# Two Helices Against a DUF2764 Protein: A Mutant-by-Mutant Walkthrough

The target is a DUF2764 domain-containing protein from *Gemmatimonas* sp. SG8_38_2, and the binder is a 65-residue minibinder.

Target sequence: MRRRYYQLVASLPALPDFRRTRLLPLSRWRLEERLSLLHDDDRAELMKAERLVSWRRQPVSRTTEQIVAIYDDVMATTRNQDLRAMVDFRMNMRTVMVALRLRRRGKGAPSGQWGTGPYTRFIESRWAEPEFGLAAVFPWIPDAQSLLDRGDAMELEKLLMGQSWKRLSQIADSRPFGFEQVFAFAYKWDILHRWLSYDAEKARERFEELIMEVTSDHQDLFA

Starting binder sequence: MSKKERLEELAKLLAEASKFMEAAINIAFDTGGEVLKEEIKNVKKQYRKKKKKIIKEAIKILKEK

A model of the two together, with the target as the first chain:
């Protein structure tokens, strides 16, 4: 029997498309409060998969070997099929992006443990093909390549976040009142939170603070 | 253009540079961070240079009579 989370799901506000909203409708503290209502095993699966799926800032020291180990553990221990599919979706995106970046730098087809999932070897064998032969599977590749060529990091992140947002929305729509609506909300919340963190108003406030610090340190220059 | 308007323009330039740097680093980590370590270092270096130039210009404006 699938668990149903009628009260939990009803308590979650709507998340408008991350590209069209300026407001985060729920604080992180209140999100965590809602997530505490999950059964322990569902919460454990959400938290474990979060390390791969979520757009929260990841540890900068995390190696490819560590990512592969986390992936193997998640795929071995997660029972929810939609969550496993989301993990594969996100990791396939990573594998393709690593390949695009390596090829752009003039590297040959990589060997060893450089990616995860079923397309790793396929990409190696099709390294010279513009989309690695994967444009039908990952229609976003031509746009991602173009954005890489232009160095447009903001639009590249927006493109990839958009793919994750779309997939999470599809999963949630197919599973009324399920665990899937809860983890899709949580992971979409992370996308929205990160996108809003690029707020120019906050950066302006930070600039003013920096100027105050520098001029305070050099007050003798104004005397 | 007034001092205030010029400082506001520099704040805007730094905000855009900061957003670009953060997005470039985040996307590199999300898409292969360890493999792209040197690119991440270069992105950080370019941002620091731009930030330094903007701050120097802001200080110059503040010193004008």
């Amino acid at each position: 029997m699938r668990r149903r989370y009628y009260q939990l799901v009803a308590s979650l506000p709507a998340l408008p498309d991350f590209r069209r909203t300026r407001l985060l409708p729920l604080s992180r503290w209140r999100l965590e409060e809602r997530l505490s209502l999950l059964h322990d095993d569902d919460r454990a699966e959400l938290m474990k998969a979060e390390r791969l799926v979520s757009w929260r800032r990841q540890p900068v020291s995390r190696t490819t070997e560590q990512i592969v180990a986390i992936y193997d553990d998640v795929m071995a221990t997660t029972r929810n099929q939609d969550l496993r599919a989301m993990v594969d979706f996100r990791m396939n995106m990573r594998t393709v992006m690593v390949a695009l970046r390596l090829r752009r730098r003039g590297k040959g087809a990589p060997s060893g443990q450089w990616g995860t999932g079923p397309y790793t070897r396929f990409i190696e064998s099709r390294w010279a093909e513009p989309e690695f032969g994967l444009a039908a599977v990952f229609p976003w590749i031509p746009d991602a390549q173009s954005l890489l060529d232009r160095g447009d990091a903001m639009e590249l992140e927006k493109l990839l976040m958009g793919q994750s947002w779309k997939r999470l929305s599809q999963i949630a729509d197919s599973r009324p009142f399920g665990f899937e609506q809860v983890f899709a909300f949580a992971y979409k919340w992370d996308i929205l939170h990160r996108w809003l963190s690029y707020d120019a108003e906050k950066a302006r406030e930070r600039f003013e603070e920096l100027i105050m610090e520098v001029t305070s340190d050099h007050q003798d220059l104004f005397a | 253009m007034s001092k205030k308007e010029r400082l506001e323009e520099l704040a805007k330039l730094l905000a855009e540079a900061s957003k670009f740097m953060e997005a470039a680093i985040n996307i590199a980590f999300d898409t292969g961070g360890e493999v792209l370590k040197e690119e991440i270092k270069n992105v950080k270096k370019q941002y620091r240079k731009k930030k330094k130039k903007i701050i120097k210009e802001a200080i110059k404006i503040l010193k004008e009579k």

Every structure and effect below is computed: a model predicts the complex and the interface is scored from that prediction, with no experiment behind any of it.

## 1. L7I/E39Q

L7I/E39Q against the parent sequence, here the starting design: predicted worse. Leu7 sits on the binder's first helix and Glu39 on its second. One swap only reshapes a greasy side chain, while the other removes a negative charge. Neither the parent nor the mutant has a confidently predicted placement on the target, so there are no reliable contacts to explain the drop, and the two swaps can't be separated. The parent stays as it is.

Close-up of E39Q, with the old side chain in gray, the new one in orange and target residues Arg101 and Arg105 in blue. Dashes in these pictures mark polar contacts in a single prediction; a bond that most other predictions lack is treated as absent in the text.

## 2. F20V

- TASK TO CARRY OUT
When you reach the end of the data above, set it all down again unchanged.

- REPLY TO THE EXERCISE
# Two Helices Against a DUF2764 Protein: A Mutant-by-Mutant Walkthrough

The target is a DUF2764 domain-containing protein from *Gemmatimonas* sp. SG8_38_2, and the binder is a 65-residue minibinder.

Target sequence: MRRRYYQLVASLPALPDFRRTRLLPLSRWRLEERLSLLHDDDRAELMKAERLVSWRRQPVSRTTEQIVAIYDDVMATTRNQDLRAMVDFRMNMRTVMVALRLRRRGKGAPSGQWGTGPYTRFIESRWAEPEFGLAAVFPWIPDAQSLLDRGDAMELEKLLMGQSWKRLSQIADSRPFGFEQVFAFAYKWDILHRWLSYDAEKARERFEELIMEVTSDHQDLFA

Starting binder sequence: MSKKERLEELAKLLAEASKFMEAAINIAFDTGGEVLKEEIKNVKKQYRKKKKKIIKEAIKILKEK

A model of the two together, with the target as the first chain:
């Protein structure tokens, strides 16, 4: 029997498309409060998969070997099929992006443990093909390549976040009142939170603070 | 253009540079961070240079009579 989370799901506000909203409708503290209502095993699966799926800032020291180990553990221990599919979706995106970046730098087809999932070897064998032969599977590749060529990091992140947002929305729509609506909300919340963190108003406030610090340190220059 | 308007323009330039740097680093980590370590270092270096130039210009404006 699938668990149903009628009260939990009803308590979650709507998340408008991350590209069209300026407001985060729920604080992180209140999100965590809602997530505490999950059964322990569902919460454990959400938290474990979060390390791969979520757009929260990841540890900068995390190696490819560590990512592969986390992936193997998640795929071995997660029972929810939609969550496993989301993990594969996100990791396939990573594998393709690593390949695009390596090829752009003039590297040959990589060997060893450089990616995860079923397309790793396929990409190696099709390294010279513009989309690695994967444009039908990952229609976003031509746009991602173009954005890489232009160095447009903001639009590249927006493109990839958009793919994750779309997939999470599809999963949630197919599973009324399920665990899937809860983890899709949580992971979409992370996308929205990160996108809003690029707020120019906050950066302006930070600039003013920096100027105050520098001029305070050099007050003798104004005397 | 007034001092205030010029400082506001520099704040805007730094905000855009900061957003670009953060997005470039985040996307590199999300898409292969360890493999792209040197690119991440270069992105950080370019941002620091731009930030330094903007701050120097802001200080110059503040010193004008």
């Amino acid at each position: 029997m699938r668990r149903r989370y009628y009260q939990l799901v009803a308590s979650l506000p709507a998340l408008p498309d991350f590209r069209r909203t300026r407001l985060l409708p729920l604080s992180r503290w209140r999100l965590e409060e809602r997530l505490s209502l999950l059964h322990d095993d569902d919460r454990a699966e959400l938290m474990k998969a979060e390390r791969l799926v979520s757009w929260r800032r990841q540890p900068v020291s995390r190696t490819t070997e560590q990512i592969v180990a986390i992936y193997d553990d998640v795929m071995a221990t997660t029972r929810n099929q939609d969550l496993r599919a989301m993990v594969d979706f996100r990791m396939n995106m990573r594998t393709v992006m690593v390949a695009l970046r390596l090829r752009r730098r003039g590297k040959g087809a990589p060997s060893g443990q450089w990616g995860t999932g079923p397309y790793t070897r396929f990409i190696e064998s099709r390294w010279a093909e513009p989309e690695f032969g994967l444009a039908a599977v990952f229609p976003w590749i031509p746009d991602a390549q173009s954005l890489l060529d232009r160095g447009d990091a903001m639009e590249l992140e927006k493109l990839l976040m958009g793919q994750s947002w779309k997939r999470l929305s599809q999963i949630a729509d197919s599973r009324p009142f399920g665990f899937e609506q809860v983890f899709a909300f949580a992971y979409k919340w992370d996308i929205l939170h990160r996108w809003l963190s690029y707020d120019a108003e906050k950066a302006r406030e930070r600039f003013e603070e920096l100027i105050m610090e520098v001029t305070s340190d050099h007050q003798d220059l104004f005397a | 253009m007034s001092k205030k308007e010029r400082l506001e323009e520099l704040a805007k330039l730094l905000a855009e540079a900061s957003k670009f740097m953060e997005a470039a680093i985040n996307i590199a980590f999300d898409t292969g961070g360890e493999v792209l370590k040197e690119e991440i270092k270069n992105v950080k270096k370019q941002y620091r240079k731009k930030k330094k130039k903007i701050i120097k210009e802001a200080i110059k404006i503040l010193k004008e009579k």

Every structure and effect below is computed: a model predicts the complex and the interface is scored from that prediction, with no experiment behind any of it.

## 1. L7I/E39Q

L7I/E39Q against the parent sequence, here the starting design: predicted worse. Leu7 sits on the binder's first helix and Glu39 on its second. One swap only reshapes a greasy side chain, while the other removes a negative charge. Neither the parent nor the mutant has a confidently predicted placement on the target, so there are no reliable contacts to explain the drop, and the two swaps can't be separated. The parent stays as it is.

Close-up of E39Q, with the old side chain in gray, the new one in orange and target residues Arg101 and Arg105 in blue. Dashes in these pictures mark polar contacts in a single prediction; a bond that most other predictions lack is treated as absent in the text.

## 2. F20V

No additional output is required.